**What the task asks**
Look for the string "just" in the listing. Copy each line that has it.

Start of Material for the task

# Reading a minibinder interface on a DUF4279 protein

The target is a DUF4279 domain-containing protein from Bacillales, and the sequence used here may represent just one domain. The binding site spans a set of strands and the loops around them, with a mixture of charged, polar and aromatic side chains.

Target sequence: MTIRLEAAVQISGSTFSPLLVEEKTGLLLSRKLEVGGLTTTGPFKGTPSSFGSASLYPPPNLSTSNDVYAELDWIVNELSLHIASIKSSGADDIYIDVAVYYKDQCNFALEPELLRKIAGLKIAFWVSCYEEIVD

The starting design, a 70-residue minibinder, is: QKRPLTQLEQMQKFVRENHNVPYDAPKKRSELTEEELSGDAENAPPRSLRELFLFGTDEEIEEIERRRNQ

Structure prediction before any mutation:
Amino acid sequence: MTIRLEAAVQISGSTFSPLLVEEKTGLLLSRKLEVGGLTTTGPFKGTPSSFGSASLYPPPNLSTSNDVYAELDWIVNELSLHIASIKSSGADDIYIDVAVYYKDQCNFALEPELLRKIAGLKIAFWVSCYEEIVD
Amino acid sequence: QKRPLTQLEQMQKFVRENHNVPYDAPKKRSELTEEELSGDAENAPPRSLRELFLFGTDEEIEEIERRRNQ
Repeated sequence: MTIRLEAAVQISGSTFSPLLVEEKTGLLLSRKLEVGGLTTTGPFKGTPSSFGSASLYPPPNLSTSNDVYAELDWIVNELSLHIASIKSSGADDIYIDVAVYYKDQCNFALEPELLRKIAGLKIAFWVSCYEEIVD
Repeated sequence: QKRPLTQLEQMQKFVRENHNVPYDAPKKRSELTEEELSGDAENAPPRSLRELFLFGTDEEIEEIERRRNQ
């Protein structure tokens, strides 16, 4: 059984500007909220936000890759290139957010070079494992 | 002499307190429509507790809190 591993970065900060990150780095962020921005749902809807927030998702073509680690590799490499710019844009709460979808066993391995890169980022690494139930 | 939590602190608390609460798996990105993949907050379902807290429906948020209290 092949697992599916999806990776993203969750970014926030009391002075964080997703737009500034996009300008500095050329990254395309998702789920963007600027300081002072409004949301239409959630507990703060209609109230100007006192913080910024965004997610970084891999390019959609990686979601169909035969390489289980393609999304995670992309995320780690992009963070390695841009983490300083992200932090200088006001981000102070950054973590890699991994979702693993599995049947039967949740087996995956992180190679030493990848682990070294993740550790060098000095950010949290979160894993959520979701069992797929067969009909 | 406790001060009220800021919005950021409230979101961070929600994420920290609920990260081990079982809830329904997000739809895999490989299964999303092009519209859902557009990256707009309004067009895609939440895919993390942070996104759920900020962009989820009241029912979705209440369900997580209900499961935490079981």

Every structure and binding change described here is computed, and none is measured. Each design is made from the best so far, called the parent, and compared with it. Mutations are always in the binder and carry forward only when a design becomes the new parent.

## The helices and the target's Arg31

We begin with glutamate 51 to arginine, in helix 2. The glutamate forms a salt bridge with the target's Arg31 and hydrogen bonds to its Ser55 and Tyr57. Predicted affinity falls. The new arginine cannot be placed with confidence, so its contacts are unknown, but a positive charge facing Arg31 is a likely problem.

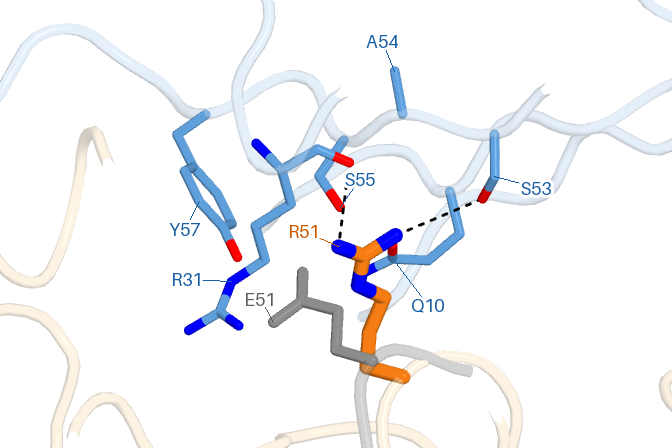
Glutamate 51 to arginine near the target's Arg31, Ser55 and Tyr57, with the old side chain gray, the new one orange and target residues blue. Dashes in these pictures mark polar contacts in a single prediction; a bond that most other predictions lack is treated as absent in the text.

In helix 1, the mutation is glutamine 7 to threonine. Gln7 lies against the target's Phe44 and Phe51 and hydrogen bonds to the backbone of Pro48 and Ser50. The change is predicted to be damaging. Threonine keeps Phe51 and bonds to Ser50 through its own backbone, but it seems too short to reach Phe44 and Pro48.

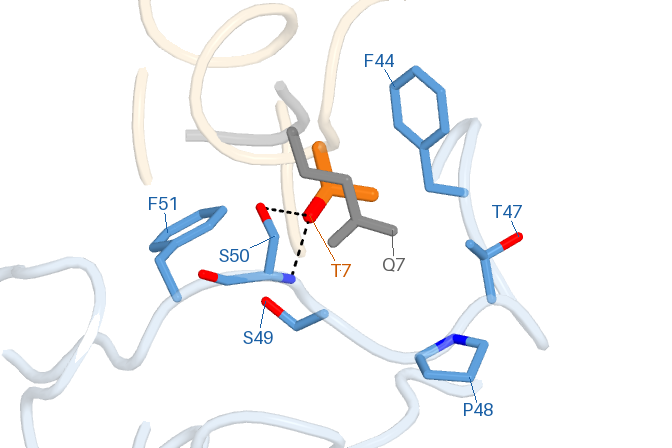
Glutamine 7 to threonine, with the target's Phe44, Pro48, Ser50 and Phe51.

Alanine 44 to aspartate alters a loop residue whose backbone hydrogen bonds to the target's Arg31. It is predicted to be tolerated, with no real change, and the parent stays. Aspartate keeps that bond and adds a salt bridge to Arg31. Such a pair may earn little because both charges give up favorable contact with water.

End of Material for the task
Start of Material for the task

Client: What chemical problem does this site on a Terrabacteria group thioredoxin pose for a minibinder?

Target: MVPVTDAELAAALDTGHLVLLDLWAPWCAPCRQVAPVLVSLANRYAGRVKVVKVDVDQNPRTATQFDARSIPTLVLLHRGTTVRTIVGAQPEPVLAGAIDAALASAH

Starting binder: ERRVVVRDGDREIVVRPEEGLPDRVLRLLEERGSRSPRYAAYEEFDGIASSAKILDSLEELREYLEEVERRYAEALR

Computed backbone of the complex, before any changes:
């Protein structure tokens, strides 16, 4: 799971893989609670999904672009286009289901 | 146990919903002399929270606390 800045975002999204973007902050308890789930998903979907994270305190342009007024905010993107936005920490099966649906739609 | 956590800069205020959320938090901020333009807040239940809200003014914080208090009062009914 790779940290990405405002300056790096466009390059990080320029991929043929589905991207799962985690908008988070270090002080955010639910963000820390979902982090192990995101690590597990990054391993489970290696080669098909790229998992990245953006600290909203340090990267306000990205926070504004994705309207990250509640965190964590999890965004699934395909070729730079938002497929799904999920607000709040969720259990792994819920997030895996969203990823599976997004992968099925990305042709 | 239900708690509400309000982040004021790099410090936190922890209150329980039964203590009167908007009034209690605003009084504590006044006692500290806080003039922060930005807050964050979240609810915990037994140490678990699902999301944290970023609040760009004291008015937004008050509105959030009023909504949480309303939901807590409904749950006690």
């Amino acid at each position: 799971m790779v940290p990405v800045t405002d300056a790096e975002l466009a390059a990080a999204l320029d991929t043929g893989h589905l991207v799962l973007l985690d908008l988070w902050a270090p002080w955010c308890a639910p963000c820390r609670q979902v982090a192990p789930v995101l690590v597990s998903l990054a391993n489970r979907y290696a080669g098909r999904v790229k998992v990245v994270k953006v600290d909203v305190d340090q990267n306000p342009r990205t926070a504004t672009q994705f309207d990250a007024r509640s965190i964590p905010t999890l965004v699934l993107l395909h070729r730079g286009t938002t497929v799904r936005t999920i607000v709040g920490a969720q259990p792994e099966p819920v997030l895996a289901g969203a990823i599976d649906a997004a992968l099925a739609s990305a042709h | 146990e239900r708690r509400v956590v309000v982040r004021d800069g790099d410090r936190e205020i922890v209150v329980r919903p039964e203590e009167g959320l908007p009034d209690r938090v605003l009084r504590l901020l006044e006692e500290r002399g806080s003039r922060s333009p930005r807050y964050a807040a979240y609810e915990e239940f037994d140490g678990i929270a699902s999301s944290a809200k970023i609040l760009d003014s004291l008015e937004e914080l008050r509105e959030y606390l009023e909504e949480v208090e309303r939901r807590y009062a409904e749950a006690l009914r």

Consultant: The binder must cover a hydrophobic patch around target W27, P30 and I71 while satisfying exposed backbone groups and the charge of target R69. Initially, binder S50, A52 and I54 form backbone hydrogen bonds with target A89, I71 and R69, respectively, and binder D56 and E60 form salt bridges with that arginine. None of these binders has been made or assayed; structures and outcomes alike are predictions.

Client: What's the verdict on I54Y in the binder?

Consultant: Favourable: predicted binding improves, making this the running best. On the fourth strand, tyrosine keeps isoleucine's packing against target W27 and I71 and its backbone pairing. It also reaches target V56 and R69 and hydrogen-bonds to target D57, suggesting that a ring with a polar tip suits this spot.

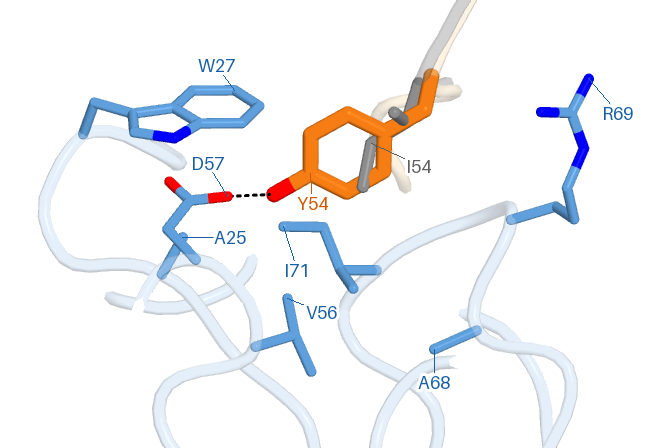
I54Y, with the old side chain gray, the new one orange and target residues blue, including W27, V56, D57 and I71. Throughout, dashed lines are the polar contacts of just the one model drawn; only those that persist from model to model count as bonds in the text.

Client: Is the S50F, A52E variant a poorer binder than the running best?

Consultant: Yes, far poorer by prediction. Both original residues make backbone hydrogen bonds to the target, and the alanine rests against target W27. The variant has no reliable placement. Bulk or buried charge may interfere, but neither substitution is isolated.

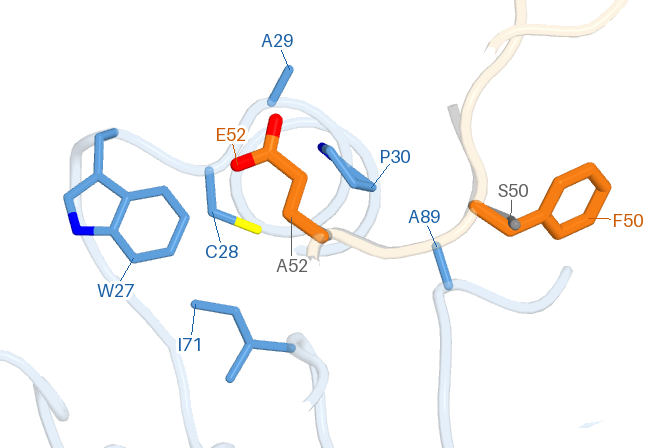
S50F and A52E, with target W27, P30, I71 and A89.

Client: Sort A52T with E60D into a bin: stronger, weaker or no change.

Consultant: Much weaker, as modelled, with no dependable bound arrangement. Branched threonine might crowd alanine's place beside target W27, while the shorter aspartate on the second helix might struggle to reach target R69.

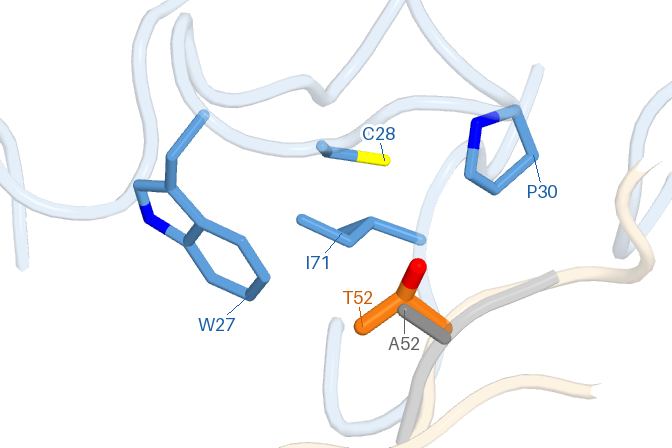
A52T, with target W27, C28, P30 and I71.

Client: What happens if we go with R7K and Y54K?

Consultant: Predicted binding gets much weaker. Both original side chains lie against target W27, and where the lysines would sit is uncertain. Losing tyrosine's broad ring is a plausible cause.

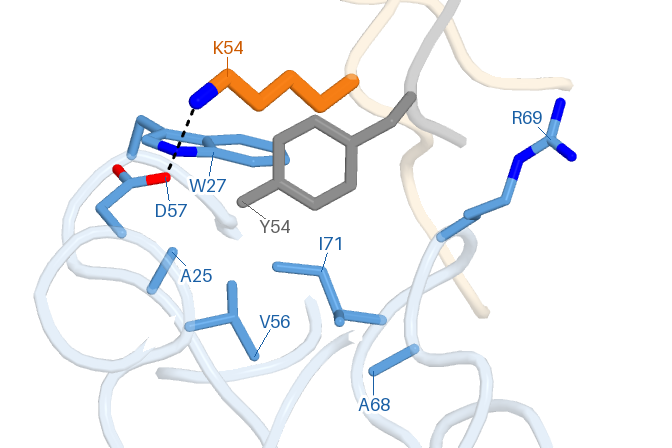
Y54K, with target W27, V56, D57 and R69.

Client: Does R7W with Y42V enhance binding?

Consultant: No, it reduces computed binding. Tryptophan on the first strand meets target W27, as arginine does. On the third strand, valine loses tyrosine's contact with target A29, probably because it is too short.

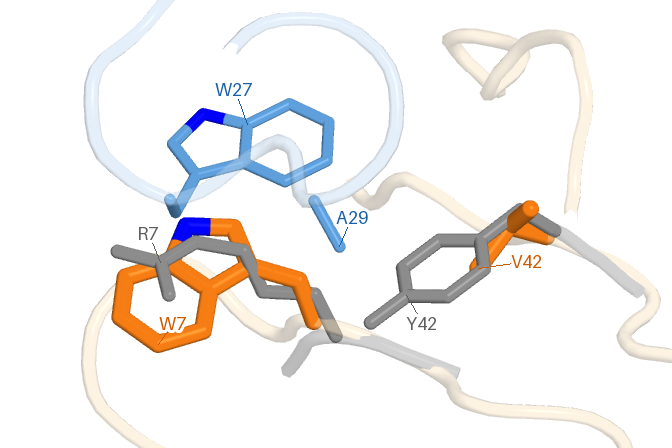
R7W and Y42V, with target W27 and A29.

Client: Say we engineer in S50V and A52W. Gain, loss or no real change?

End of Material for the task

**Your response**
The target is a DUF4279 domain-containing protein from Bacillales, and the sequence used here may represent just one domain. The binding site spans a set of strands and the loops around them, with a mixture of charged, polar and aromatic side chains.
I54Y, with the old side chain gray, the new one orange and target residues blue, including W27, V56, D57 and I71. Throughout, dashed lines are the polar contacts of just the one model drawn; only those that persist from model to model count as bonds in the text.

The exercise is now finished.